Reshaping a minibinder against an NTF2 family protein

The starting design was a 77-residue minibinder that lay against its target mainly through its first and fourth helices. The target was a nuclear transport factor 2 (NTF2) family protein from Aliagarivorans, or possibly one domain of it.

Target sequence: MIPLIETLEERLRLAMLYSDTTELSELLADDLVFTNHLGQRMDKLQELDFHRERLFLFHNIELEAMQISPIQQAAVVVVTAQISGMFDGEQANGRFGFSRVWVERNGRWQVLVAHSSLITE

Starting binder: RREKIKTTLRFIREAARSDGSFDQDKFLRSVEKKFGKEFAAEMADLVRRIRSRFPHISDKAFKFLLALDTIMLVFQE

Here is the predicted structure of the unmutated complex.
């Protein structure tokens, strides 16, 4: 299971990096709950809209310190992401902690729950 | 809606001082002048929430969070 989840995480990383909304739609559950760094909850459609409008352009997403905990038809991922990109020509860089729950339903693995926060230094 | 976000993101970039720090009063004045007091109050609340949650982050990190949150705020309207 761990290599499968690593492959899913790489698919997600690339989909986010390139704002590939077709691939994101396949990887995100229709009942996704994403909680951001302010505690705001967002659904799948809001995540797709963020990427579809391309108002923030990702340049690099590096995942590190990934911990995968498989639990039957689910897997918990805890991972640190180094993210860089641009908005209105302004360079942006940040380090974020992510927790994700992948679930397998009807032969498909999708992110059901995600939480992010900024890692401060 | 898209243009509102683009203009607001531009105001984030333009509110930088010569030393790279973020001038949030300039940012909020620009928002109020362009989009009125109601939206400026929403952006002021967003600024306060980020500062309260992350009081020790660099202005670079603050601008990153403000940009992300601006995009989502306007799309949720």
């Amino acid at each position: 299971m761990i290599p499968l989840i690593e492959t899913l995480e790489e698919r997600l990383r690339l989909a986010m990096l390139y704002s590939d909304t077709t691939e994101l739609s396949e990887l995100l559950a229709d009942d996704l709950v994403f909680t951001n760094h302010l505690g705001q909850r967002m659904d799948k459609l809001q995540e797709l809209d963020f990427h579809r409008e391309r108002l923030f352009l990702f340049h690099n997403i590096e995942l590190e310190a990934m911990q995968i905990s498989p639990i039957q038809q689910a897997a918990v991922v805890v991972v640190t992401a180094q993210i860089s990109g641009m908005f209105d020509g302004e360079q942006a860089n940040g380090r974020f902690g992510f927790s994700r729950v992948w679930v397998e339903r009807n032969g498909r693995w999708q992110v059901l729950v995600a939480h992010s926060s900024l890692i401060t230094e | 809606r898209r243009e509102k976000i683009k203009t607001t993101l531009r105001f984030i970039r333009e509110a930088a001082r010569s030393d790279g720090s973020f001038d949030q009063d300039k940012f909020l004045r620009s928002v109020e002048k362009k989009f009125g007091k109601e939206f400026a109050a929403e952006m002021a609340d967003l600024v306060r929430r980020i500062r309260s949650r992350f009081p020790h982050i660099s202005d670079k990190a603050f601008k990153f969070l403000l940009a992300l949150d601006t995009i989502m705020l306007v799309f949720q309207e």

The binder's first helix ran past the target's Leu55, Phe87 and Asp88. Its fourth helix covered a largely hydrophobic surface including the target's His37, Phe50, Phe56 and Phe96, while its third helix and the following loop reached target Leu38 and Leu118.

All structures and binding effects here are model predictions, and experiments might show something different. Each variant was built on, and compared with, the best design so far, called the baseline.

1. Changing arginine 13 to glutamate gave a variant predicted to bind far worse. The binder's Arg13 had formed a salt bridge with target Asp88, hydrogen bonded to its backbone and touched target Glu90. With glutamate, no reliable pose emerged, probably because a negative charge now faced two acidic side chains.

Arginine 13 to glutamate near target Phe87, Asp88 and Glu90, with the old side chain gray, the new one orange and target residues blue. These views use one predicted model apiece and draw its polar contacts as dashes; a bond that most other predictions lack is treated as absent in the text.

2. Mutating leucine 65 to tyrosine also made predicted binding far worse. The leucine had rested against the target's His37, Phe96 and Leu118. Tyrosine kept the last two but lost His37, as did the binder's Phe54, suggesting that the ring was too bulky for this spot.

# # # #

Would you reproduce the full listing shown above, word for word?

▸ **ANSWER TO THIS TASK**
Reshaping a minibinder against an NTF2 family protein

The starting design was a 77-residue minibinder that lay against its target mainly through its first and fourth helices. The target was a nuclear transport factor 2 (NTF2) family protein from Aliagarivorans, or possibly one domain of it.

Target sequence: MIPLIETLEERLRLAMLYSDTTELSELLADDLVFTNHLGQRMDKLQELDFHRERLFLFHNIELEAMQISPIQQAAVVVVTAQISGMFDGEQANGRFGFSRVWVERNGRWQVLVAHSSLITE

Starting binder: RREKIKTTLRFIREAARSDGSFDQDKFLRSVEKKFGKEFAAEMADLVRRIRSRFPHISDKAFKFLLALDTIMLVFQE

Here is the predicted structure of the unmutated complex.
């Protein structure tokens, strides 16, 4: 299971990096709950809209310190992401902690729950 | 809606001082002048929430969070 989840995480990383909304739609559950760094909850459609409008352009997403905990038809991922990109020509860089729950339903693995926060230094 | 976000993101970039720090009063004045007091109050609340949650982050990190949150705020309207 761990290599499968690593492959899913790489698919997600690339989909986010390139704002590939077709691939994101396949990887995100229709009942996704994403909680951001302010505690705001967002659904799948809001995540797709963020990427579809391309108002923030990702340049690099590096995942590190990934911990995968498989639990039957689910897997918990805890991972640190180094993210860089641009908005209105302004360079942006940040380090974020992510927790994700992948679930397998009807032969498909999708992110059901995600939480992010900024890692401060 | 898209243009509102683009203009607001531009105001984030333009509110930088010569030393790279973020001038949030300039940012909020620009928002109020362009989009009125109601939206400026929403952006002021967003600024306060980020500062309260992350009081020790660099202005670079603050601008990153403000940009992300601006995009989502306007799309949720």
């Amino acid at each position: 299971m761990i290599p499968l989840i690593e492959t899913l995480e790489e698919r997600l990383r690339l989909a986010m990096l390139y704002s590939d909304t077709t691939e994101l739609s396949e990887l995100l559950a229709d009942d996704l709950v994403f909680t951001n760094h302010l505690g705001q909850r967002m659904d799948k459609l809001q995540e797709l809209d963020f990427h579809r409008e391309r108002l923030f352009l990702f340049h690099n997403i590096e995942l590190e310190a990934m911990q995968i905990s498989p639990i039957q038809q689910a897997a918990v991922v805890v991972v640190t992401a180094q993210i860089s990109g641009m908005f209105d020509g302004e360079q942006a860089n940040g380090r974020f902690g992510f927790s994700r729950v992948w679930v397998e339903r009807n032969g498909r693995w999708q992110v059901l729950v995600a939480h992010s926060s900024l890692i401060t230094e | 809606r898209r243009e509102k976000i683009k203009t607001t993101l531009r105001f984030i970039r333009e509110a930088a001082r010569s030393d790279g720090s973020f001038d949030q009063d300039k940012f909020l004045r620009s928002v109020e002048k362009k989009f009125g007091k109601e939206f400026a109050a929403e952006m002021a609340d967003l600024v306060r929430r980020i500062r309260s949650r992350f009081p020790h982050i660099s202005d670079k990190a603050f601008k990153f969070l403000l940009a992300l949150d601006t995009i989502m705020l306007v799309f949720q309207e």

The binder's first helix ran past the target's Leu55, Phe87 and Asp88. Its fourth helix covered a largely hydrophobic surface including the target's His37, Phe50, Phe56 and Phe96, while its third helix and the following loop reached target Leu38 and Leu118.

All structures and binding effects here are model predictions, and experiments might show something different. Each variant was built on, and compared with, the best design so far, called the baseline.

1. Changing arginine 13 to glutamate gave a variant predicted to bind far worse. The binder's Arg13 had formed a salt bridge with target Asp88, hydrogen bonded to its backbone and touched target Glu90. With glutamate, no reliable pose emerged, probably because a negative charge now faced two acidic side chains.

Arginine 13 to glutamate near target Phe87, Asp88 and Glu90, with the old side chain gray, the new one orange and target residues blue. These views use one predicted model apiece and draw its polar contacts as dashes; a bond that most other predictions lack is treated as absent in the text.

2. Mutating leucine 65 to tyrosine also made predicted binding far worse. The leucine had rested against the target's His37, Phe96 and Leu118. Tyrosine kept the last two but lost His37, as did the binder's Phe54, suggesting that the ring was too bulky for this spot.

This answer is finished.